We can actually maintain a map of i,j and the value Li,j, fetch and return Li,j if i and j are passed in to the above code. if there is nothing in the map then only we have to calculate it.

If we achieve it then the running time becomes proportional to the total number of unique problems. Hence, it will improve significantly because if a repeated sub problem occurs we simply return the already calculated value from the map.

So we can say that the running time to find the length of the Longest Common subsequence would be T(M,N) = O(M*N). Also, lets see the total space required, it would be the space required to save the already calculated solutions for the unique problems which is again proportional to M*N. Hence Space = O(M*N).

It is fairly visible that we started from the top of the tree where the values of i and j were maximum i.e. M and N respectively. So this can be termed as a top down approach, as we started from the max numbers and reduced it down to i = 0 and j = 0.

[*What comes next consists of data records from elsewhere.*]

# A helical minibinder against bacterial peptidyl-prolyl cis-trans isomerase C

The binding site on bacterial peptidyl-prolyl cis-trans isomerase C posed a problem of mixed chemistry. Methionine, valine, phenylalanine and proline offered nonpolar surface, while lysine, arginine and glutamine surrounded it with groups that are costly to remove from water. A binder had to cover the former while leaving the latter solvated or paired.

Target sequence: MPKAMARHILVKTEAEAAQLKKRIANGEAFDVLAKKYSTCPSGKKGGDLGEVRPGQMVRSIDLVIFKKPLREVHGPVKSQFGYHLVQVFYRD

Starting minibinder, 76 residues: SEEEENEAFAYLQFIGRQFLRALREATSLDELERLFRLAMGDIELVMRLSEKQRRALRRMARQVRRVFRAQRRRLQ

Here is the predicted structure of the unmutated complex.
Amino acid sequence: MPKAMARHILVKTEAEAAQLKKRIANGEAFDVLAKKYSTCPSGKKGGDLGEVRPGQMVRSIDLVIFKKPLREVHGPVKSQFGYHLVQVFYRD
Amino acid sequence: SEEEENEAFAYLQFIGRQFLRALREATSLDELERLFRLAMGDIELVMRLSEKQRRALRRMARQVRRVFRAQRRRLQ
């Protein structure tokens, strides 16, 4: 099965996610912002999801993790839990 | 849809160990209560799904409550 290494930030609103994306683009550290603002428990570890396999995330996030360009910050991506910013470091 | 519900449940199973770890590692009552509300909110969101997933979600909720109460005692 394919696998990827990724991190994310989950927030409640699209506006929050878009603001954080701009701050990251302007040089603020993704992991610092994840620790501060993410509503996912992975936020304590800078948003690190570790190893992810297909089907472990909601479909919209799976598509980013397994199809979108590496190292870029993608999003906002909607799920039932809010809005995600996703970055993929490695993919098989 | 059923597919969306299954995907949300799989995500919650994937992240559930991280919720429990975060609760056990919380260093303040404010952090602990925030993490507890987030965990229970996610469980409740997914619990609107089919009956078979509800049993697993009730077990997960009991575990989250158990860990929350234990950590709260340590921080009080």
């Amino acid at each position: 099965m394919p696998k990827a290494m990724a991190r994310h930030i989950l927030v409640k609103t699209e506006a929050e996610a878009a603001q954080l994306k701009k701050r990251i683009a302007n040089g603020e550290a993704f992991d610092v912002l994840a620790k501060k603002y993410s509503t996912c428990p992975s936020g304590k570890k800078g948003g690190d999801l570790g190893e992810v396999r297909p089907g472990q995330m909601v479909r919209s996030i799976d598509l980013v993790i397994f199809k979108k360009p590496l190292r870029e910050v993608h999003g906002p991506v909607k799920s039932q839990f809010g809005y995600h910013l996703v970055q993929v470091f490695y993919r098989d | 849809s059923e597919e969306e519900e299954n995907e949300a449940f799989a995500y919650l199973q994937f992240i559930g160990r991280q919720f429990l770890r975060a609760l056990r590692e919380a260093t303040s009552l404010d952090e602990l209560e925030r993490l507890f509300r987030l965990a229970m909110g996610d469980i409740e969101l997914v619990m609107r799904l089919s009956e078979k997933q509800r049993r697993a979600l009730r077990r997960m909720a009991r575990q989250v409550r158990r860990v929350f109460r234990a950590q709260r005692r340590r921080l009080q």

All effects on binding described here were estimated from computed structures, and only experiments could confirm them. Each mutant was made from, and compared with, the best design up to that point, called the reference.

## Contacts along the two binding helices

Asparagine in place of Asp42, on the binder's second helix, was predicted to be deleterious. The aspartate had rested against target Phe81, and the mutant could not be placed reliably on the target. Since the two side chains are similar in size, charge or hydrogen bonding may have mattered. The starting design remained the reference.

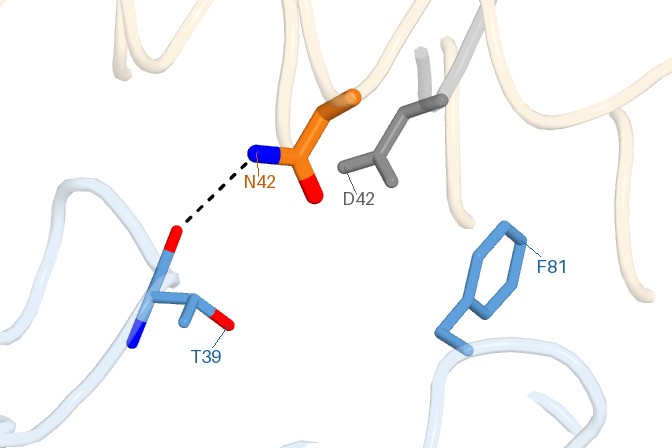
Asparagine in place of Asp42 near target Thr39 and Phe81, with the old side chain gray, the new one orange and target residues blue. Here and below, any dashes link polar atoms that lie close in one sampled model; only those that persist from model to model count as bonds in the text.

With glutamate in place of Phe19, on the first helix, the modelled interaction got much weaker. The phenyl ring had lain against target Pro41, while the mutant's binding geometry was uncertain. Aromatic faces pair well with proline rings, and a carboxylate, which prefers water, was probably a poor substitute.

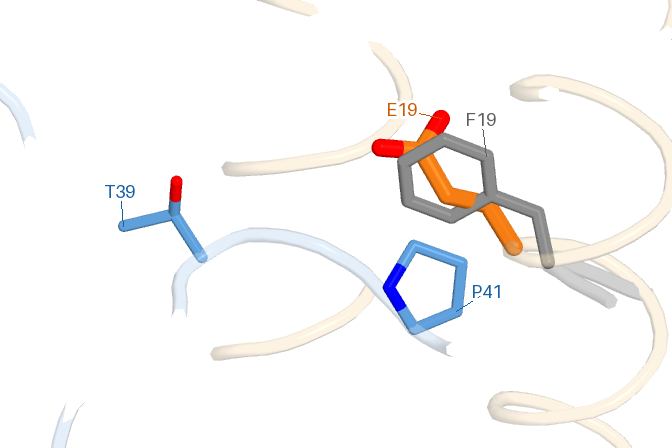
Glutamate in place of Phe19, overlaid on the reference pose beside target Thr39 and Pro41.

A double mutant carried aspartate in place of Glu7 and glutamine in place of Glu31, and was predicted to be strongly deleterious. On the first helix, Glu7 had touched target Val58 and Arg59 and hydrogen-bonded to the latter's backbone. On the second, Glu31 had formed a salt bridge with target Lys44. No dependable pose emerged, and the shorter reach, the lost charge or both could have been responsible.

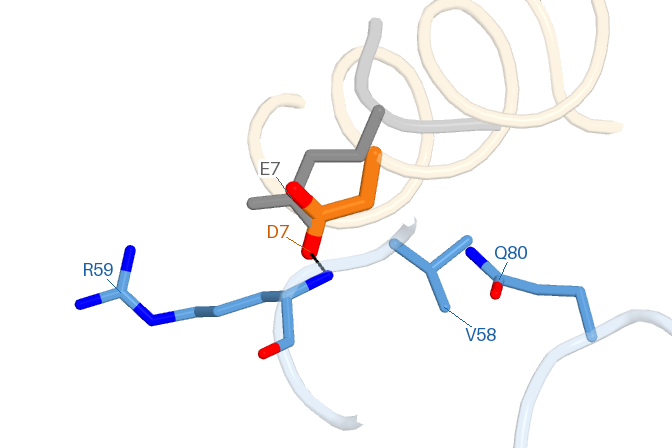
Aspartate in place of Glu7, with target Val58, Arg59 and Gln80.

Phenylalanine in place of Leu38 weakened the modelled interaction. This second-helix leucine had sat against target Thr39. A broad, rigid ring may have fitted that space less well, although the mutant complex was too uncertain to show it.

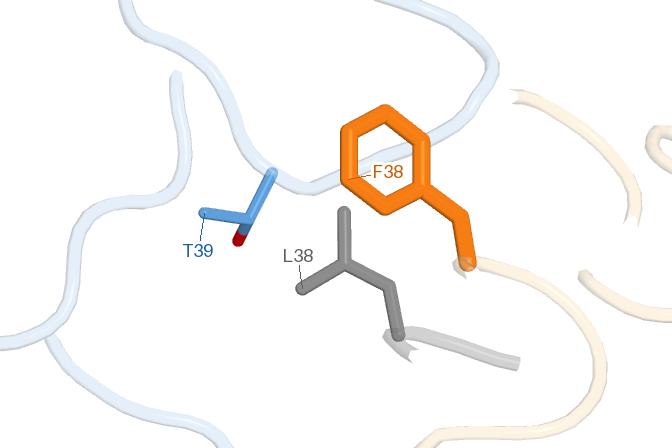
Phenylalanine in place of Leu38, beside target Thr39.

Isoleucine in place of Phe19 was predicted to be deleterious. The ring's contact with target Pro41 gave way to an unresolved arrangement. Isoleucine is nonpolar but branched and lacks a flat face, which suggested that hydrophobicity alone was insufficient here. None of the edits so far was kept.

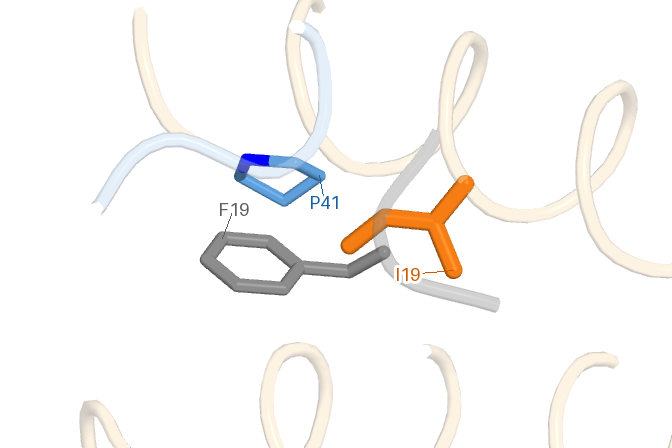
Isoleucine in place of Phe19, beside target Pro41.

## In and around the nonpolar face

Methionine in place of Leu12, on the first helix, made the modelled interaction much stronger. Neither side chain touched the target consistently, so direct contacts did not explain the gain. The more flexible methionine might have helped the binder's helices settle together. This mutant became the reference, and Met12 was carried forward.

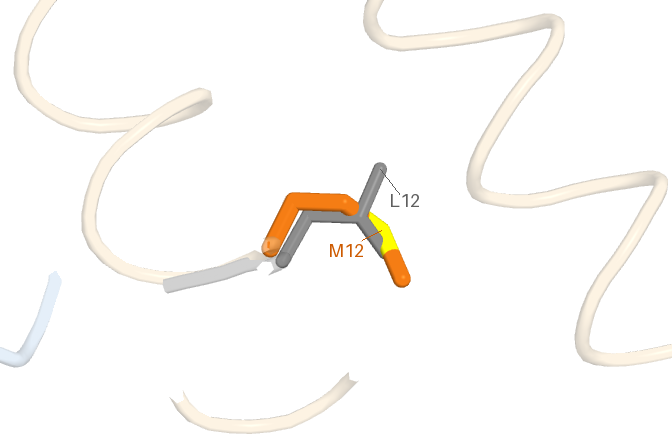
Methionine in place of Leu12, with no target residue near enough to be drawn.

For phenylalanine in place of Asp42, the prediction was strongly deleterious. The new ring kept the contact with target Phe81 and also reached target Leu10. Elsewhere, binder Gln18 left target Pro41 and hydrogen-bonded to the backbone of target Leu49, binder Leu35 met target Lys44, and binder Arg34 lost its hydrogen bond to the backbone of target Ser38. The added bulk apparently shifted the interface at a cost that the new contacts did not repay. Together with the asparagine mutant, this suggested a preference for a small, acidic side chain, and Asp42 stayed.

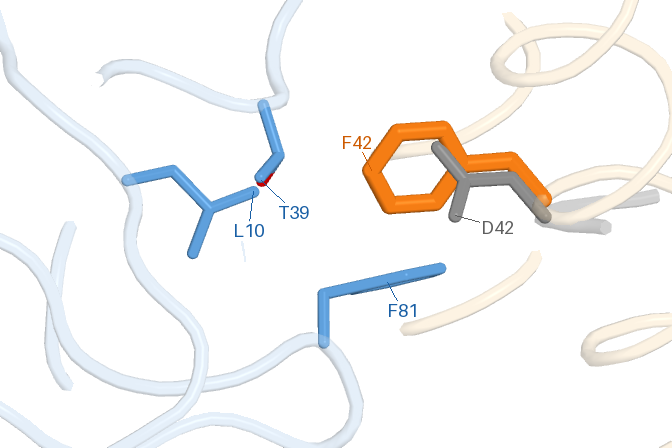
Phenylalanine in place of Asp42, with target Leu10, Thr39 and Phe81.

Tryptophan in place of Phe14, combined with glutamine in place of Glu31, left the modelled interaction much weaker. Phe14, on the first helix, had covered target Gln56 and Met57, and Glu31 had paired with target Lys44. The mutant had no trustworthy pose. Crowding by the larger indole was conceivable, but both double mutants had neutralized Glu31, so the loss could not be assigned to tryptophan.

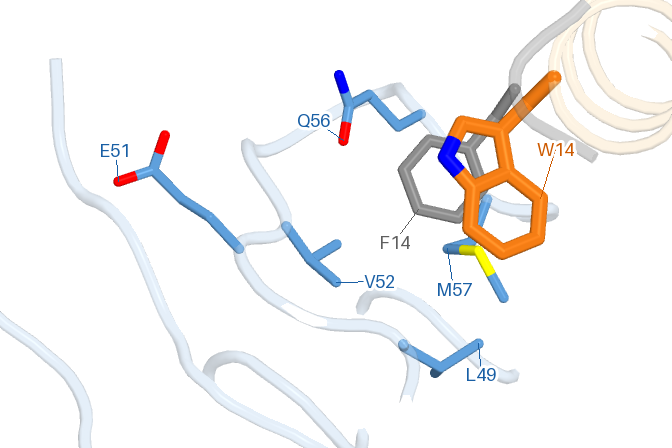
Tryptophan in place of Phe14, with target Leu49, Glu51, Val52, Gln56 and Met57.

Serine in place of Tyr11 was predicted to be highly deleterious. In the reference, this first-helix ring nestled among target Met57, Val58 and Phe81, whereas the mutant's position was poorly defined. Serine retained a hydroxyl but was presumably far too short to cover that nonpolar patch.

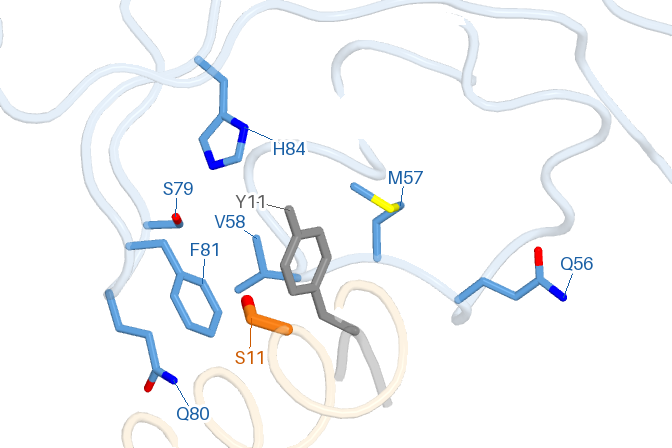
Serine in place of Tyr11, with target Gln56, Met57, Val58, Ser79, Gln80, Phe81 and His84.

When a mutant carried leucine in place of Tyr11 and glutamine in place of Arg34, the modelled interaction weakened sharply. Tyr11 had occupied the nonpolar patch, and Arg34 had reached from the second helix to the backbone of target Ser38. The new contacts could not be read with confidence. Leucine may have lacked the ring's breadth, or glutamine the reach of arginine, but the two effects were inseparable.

We can do the same thing in a better way if we can do it in a bottom up approach, because there might be many similar problems where we do not like to use recursion and we have the base case values handy. For e.g. in most of the cases while solving an equation in i and j we already know the result for i = 0 and j = 0, or i = 1 and j = 1, and it is fairly complicated to predict the result of i = m and j = n at the start of the calculation, so we must strive to use a bottom up approach to solve such complicated problems.